##### EXERCISE DATA

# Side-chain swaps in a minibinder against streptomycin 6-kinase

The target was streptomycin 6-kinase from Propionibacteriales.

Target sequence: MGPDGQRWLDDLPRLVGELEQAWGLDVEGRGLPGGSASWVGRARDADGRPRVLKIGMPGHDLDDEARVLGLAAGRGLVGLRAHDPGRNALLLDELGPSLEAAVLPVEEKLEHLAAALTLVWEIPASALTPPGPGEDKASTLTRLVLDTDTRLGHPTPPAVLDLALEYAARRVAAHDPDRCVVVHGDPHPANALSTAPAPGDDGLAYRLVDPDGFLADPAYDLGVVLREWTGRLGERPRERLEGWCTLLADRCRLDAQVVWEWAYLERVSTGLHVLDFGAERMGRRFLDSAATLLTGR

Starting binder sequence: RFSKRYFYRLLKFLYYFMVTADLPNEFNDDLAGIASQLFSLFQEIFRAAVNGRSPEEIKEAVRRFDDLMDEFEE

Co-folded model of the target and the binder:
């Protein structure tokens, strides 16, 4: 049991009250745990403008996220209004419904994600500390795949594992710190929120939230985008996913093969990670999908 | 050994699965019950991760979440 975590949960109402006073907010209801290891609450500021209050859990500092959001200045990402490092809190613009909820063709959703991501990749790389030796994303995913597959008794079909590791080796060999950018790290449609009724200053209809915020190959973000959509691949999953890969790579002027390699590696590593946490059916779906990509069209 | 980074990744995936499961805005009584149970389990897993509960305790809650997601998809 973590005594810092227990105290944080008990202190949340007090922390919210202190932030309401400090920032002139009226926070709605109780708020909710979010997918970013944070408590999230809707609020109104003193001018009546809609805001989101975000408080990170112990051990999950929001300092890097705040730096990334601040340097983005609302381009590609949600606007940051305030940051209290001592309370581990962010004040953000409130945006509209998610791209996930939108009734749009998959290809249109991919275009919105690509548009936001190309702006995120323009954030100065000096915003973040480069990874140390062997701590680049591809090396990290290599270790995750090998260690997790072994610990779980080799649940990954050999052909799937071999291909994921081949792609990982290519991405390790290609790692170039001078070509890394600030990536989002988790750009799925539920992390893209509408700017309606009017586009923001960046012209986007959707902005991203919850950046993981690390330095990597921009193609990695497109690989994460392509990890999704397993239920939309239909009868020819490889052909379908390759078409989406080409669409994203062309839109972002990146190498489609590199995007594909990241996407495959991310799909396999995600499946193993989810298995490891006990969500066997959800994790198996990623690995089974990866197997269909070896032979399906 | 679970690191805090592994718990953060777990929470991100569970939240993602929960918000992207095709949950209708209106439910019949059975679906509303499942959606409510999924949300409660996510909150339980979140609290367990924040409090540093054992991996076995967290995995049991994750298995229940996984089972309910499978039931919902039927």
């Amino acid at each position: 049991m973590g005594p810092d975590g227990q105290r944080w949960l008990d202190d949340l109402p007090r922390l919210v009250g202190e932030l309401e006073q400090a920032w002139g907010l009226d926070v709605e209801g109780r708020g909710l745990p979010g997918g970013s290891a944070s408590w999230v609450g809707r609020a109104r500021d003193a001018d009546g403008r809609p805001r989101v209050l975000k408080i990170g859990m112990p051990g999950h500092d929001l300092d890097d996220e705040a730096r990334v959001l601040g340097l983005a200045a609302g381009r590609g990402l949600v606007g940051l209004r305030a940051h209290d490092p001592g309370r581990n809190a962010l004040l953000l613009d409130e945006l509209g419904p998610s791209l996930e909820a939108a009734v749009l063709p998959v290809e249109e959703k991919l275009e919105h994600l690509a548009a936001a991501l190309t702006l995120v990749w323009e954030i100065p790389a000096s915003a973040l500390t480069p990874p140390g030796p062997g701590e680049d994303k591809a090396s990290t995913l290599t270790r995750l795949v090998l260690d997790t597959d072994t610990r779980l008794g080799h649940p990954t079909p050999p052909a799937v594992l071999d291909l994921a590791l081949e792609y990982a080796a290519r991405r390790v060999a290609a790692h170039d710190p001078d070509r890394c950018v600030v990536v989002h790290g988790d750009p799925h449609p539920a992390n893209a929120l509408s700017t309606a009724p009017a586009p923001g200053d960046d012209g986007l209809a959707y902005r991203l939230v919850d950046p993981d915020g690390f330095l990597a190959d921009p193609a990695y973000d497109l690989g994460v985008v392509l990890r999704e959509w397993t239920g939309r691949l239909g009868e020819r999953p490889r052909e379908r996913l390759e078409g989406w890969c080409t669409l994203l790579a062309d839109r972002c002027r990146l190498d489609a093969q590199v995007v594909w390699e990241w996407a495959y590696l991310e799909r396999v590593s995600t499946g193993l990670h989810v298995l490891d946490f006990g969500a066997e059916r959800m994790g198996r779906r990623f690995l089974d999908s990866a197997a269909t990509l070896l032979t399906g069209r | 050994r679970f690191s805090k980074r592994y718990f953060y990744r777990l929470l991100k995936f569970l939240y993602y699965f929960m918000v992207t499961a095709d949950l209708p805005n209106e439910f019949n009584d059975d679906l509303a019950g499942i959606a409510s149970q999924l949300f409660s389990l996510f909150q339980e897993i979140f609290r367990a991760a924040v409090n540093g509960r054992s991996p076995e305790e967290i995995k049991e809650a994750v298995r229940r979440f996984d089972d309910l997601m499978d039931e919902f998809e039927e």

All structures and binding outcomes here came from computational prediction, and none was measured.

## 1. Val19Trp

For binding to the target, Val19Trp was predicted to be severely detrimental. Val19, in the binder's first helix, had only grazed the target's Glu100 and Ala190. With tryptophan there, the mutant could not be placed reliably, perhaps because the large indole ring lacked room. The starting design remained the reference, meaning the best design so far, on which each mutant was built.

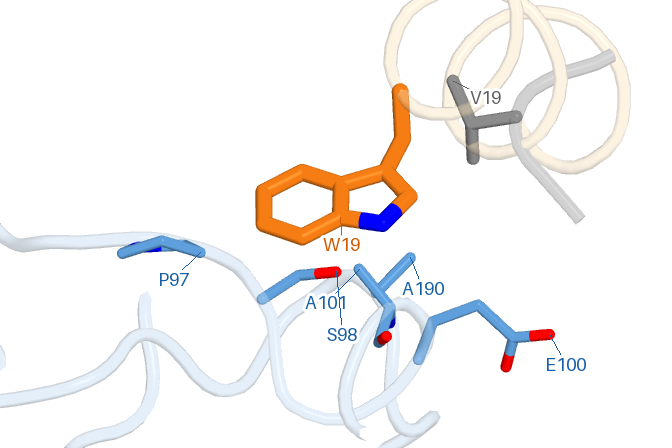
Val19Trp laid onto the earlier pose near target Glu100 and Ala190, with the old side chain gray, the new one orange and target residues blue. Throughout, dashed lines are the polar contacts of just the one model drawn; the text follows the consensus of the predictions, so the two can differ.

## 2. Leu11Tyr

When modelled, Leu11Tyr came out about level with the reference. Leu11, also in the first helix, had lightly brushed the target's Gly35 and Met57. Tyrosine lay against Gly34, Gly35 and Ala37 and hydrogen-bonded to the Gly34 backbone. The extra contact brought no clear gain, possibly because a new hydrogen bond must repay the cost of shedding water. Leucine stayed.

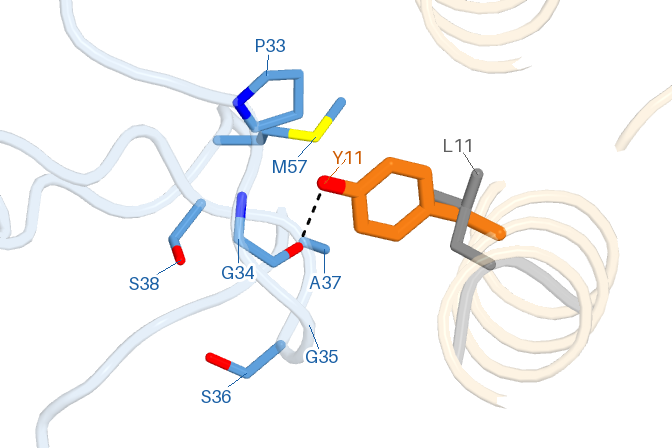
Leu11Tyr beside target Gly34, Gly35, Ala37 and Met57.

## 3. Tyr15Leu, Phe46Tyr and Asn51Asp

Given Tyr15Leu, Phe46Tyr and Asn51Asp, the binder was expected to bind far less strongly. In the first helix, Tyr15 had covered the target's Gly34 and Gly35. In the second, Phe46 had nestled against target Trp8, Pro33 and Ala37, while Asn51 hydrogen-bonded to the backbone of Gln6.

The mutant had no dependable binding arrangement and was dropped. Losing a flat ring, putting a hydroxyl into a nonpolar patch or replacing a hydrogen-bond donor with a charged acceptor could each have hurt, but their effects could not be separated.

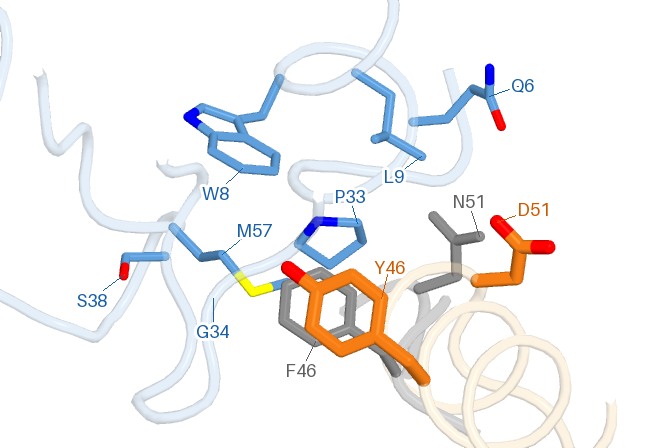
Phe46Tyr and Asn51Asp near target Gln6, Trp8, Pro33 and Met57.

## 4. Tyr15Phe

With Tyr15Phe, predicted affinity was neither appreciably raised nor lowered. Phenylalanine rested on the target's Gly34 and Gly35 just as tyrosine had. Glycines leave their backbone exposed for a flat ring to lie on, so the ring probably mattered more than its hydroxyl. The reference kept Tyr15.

##########

INSTRUCTIONS FOR THE TASK:
Where the word "first" shows up in a line of the records above, count that line; then give the count by itself.

SOLUTION BELOW:
3